BOSTON, December 16, 2020 – XL Fleet (the “Company”), a leader in vehicle electrification solutions for commercial and municipal fleets, today announced that it has expanded its line of electrified powertrains to include a hybrid electric drive system for the Class 5 Ford F-550 Super Duty chassis. The new system was developed and brought to market within six months to meet a significant and growing commercial fleet demand for the electrified F-550 chassis, for applications including municipal transportation, utilities, construction equipment and customer service vehicles.

The F-550 vehicles will be upfit with XL Fleet’s hybrid electric drive system and begin deliveries to customers by the end of 2020. Vehicles equipped with XL Fleet’s hybrid electric drive system have been proven to significantly improve fuel economy while reducing greenhouse gas emissions – a key aspect of meeting fleet sustainability goals.

“We are proud to further expand our portfolio of electrification solutions with the world’s leading vehicle manufacturers. The launch of the electrified F-550 platform is a great example of XL Fleet’s responsive business model and best-in-class engineering capabilities,” said Dimitri Kazarinoff, Chief Executive Officer of XL Fleet. “It also showcases the Company’s ability to quickly bring new electrification products to market when customer demand warrants it.”
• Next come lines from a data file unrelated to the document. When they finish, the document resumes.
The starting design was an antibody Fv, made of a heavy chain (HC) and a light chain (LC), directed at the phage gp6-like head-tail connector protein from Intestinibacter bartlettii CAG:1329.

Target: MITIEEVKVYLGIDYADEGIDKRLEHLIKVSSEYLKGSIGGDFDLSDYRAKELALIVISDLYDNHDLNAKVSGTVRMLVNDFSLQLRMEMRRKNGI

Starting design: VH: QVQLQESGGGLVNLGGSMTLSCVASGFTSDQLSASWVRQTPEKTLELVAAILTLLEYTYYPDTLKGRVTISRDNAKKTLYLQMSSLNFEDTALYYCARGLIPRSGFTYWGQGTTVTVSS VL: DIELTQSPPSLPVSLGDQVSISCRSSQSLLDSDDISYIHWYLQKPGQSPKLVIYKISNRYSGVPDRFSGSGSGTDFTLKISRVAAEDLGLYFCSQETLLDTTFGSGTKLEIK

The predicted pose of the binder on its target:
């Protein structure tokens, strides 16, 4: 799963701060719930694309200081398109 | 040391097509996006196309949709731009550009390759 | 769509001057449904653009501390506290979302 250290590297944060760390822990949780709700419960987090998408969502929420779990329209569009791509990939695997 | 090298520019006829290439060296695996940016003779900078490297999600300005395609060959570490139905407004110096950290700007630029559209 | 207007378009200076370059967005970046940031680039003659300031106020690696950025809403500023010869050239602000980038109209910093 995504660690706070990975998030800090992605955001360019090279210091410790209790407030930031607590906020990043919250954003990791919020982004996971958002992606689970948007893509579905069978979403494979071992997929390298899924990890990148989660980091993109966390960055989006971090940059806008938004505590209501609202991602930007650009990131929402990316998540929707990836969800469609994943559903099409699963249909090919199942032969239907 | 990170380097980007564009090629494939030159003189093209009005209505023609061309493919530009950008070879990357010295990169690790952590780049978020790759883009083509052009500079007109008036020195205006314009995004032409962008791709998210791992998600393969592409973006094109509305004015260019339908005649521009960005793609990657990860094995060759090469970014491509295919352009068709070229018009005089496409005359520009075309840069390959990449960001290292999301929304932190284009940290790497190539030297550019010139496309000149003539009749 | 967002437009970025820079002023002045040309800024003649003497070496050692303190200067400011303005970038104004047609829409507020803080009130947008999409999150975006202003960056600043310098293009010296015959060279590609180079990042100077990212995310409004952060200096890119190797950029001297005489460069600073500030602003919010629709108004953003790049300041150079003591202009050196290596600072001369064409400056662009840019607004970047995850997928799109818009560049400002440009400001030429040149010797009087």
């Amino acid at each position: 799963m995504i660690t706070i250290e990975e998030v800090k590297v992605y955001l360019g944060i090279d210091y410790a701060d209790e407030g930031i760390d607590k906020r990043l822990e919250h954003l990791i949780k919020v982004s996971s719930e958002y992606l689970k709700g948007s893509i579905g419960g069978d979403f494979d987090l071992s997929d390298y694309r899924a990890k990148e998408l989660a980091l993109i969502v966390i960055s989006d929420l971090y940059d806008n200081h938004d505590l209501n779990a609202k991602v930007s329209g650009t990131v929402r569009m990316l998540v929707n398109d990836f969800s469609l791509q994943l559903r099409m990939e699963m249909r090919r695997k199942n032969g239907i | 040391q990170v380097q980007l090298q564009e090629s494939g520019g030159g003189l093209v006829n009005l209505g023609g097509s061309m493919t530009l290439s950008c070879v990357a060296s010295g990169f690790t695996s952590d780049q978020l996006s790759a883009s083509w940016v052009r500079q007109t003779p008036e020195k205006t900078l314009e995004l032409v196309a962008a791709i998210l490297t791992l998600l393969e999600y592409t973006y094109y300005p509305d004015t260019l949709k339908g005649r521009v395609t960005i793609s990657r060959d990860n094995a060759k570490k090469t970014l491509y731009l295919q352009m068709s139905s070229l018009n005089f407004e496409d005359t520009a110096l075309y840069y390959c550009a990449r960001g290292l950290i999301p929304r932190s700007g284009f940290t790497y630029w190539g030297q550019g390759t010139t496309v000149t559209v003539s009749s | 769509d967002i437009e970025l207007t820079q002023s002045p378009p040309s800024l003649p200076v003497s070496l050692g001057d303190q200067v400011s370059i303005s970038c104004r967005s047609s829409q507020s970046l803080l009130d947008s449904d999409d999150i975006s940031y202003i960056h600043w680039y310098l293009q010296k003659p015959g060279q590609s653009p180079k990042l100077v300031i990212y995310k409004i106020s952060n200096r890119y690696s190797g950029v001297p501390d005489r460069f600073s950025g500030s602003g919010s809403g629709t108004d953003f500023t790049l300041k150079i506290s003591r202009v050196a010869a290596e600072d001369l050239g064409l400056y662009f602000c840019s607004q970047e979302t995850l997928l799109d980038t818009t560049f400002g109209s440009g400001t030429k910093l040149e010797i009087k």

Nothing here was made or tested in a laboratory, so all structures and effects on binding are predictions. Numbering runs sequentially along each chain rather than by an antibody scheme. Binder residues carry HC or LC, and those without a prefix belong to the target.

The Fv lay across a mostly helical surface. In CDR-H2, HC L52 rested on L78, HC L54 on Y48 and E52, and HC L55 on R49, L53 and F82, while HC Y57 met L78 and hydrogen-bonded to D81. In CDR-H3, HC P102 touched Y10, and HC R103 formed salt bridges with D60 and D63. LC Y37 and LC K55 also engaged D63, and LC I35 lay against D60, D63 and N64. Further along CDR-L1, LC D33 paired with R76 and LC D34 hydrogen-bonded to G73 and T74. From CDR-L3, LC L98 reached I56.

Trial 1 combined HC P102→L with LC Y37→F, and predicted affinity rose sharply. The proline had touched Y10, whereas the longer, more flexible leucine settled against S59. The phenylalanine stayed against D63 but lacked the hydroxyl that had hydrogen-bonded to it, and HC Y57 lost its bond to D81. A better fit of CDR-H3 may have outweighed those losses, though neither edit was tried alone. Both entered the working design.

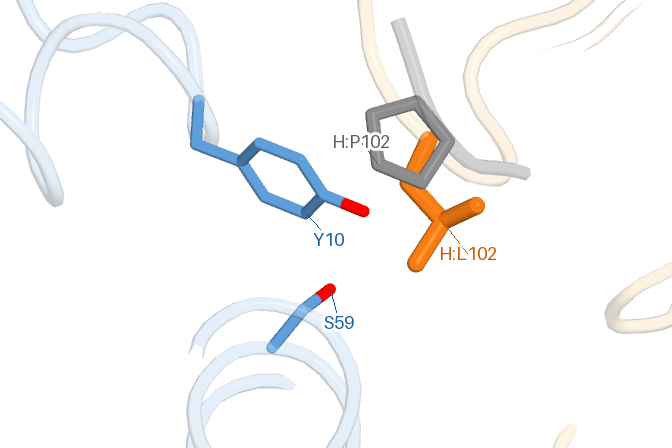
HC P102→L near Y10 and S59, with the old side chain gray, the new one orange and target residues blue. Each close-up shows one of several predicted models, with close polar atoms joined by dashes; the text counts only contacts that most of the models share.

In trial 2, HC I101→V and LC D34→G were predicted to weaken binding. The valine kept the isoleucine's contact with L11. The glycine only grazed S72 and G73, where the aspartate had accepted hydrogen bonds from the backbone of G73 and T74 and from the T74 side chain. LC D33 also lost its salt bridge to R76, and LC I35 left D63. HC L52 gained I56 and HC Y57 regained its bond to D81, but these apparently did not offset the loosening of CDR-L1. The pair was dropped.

“Our product development strategy remains focused on providing sustainable solutions for a wide range of popular fleet vehicles not being electrified by OEMs,” said Tod Hynes, Founder and Chief Strategy Officer of XL Fleet. “The commercial market for electrified medium to heavy duty vehicles is large, but very fragmented. XL Fleet’s nimble product development approach enables the Company to be very responsive to customer demand, particularly in the Class 5-6 and Class 7-8 ranges where EV options are extremely limited.”

 

Business Combination Update

XL Fleet remains on track to complete its previously announced merger agreement with Pivotal Investment Corporation II (“Pivotal”) (NYSE: PIC), a publicly traded special purpose acquisition company, by the end of December 2020. Upon closing, the combined company will be named XL Fleet Corp. and its common stock and warrants will remain listed on the New York Stock Exchange under new ticker symbols, “XL” and “XL WS”, respectively.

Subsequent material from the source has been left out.